**THE PROBLEM**
Reproduce the records word for word, from the first line to the line containing "Predicted starting complex, target".

**DATA**
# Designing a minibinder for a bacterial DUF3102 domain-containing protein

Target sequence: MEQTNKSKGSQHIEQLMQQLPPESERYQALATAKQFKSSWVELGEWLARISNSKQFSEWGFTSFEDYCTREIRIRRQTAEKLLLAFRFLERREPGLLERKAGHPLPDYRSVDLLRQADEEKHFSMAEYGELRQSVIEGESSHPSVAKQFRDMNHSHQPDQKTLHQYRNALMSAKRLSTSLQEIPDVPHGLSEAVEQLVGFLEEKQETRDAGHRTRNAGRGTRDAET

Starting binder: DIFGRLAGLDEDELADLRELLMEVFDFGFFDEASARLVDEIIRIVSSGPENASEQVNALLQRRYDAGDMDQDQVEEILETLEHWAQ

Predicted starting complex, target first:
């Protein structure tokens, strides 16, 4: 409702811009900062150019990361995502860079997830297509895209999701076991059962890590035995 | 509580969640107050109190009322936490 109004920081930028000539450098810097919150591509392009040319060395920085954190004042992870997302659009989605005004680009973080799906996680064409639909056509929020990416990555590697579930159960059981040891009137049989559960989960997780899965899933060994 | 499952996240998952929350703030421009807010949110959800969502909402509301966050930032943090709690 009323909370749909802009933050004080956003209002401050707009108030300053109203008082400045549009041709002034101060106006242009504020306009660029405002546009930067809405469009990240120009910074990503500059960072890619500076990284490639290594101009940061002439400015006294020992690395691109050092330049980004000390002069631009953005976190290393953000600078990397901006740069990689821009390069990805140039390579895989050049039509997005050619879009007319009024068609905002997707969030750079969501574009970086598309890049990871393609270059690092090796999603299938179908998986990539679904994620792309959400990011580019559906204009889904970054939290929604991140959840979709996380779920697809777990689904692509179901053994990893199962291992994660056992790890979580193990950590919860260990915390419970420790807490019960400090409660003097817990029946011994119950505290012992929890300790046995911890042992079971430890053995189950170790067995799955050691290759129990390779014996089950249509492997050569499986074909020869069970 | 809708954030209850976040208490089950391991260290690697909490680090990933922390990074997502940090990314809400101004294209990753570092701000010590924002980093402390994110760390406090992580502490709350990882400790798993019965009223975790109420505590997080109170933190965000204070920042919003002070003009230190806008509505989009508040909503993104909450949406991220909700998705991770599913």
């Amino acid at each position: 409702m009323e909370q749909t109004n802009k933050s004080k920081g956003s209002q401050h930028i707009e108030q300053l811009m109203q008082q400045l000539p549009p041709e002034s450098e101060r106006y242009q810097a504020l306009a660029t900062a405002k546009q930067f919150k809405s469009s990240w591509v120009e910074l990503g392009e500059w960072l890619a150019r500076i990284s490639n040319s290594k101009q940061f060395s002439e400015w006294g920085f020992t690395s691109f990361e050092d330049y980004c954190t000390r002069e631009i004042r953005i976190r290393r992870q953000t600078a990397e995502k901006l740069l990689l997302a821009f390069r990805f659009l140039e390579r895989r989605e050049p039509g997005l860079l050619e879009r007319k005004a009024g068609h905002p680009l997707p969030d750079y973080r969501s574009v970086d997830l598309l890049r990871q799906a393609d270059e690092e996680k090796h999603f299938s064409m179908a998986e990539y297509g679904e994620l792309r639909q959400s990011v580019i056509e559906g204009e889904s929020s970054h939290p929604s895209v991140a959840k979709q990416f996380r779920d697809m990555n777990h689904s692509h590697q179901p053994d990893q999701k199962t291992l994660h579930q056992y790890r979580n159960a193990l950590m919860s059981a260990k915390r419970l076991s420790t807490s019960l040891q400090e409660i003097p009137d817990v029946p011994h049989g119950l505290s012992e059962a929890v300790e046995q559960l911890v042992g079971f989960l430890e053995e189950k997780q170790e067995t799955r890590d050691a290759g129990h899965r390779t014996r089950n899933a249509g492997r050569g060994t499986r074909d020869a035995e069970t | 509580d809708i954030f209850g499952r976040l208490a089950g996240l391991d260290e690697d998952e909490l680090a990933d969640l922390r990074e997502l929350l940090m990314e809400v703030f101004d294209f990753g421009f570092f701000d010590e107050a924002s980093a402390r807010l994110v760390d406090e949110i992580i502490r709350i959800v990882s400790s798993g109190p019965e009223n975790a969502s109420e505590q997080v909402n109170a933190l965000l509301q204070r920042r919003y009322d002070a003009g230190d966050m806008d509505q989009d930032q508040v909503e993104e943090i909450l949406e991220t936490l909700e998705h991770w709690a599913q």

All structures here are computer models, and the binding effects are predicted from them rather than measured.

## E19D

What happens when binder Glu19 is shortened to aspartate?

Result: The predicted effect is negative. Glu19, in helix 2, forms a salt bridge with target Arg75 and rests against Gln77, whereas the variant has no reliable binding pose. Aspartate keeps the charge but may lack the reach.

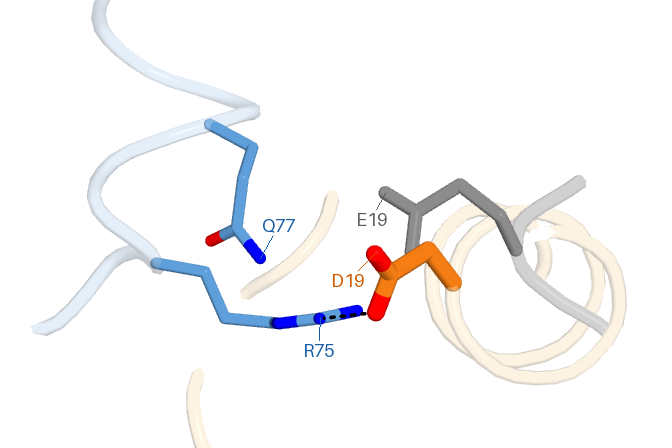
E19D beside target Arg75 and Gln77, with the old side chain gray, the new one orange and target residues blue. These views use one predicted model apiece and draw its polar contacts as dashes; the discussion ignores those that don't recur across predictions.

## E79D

**SOLUTION TO THIS EXERCISE**
# Designing a minibinder for a bacterial DUF3102 domain-containing protein

Target sequence: MEQTNKSKGSQHIEQLMQQLPPESERYQALATAKQFKSSWVELGEWLARISNSKQFSEWGFTSFEDYCTREIRIRRQTAEKLLLAFRFLERREPGLLERKAGHPLPDYRSVDLLRQADEEKHFSMAEYGELRQSVIEGESSHPSVAKQFRDMNHSHQPDQKTLHQYRNALMSAKRLSTSLQEIPDVPHGLSEAVEQLVGFLEEKQETRDAGHRTRNAGRGTRDAET

Starting binder: DIFGRLAGLDEDELADLRELLMEVFDFGFFDEASARLVDEIIRIVSSGPENASEQVNALLQRRYDAGDMDQDQVEEILETLEHWAQ

Predicted starting complex, target first:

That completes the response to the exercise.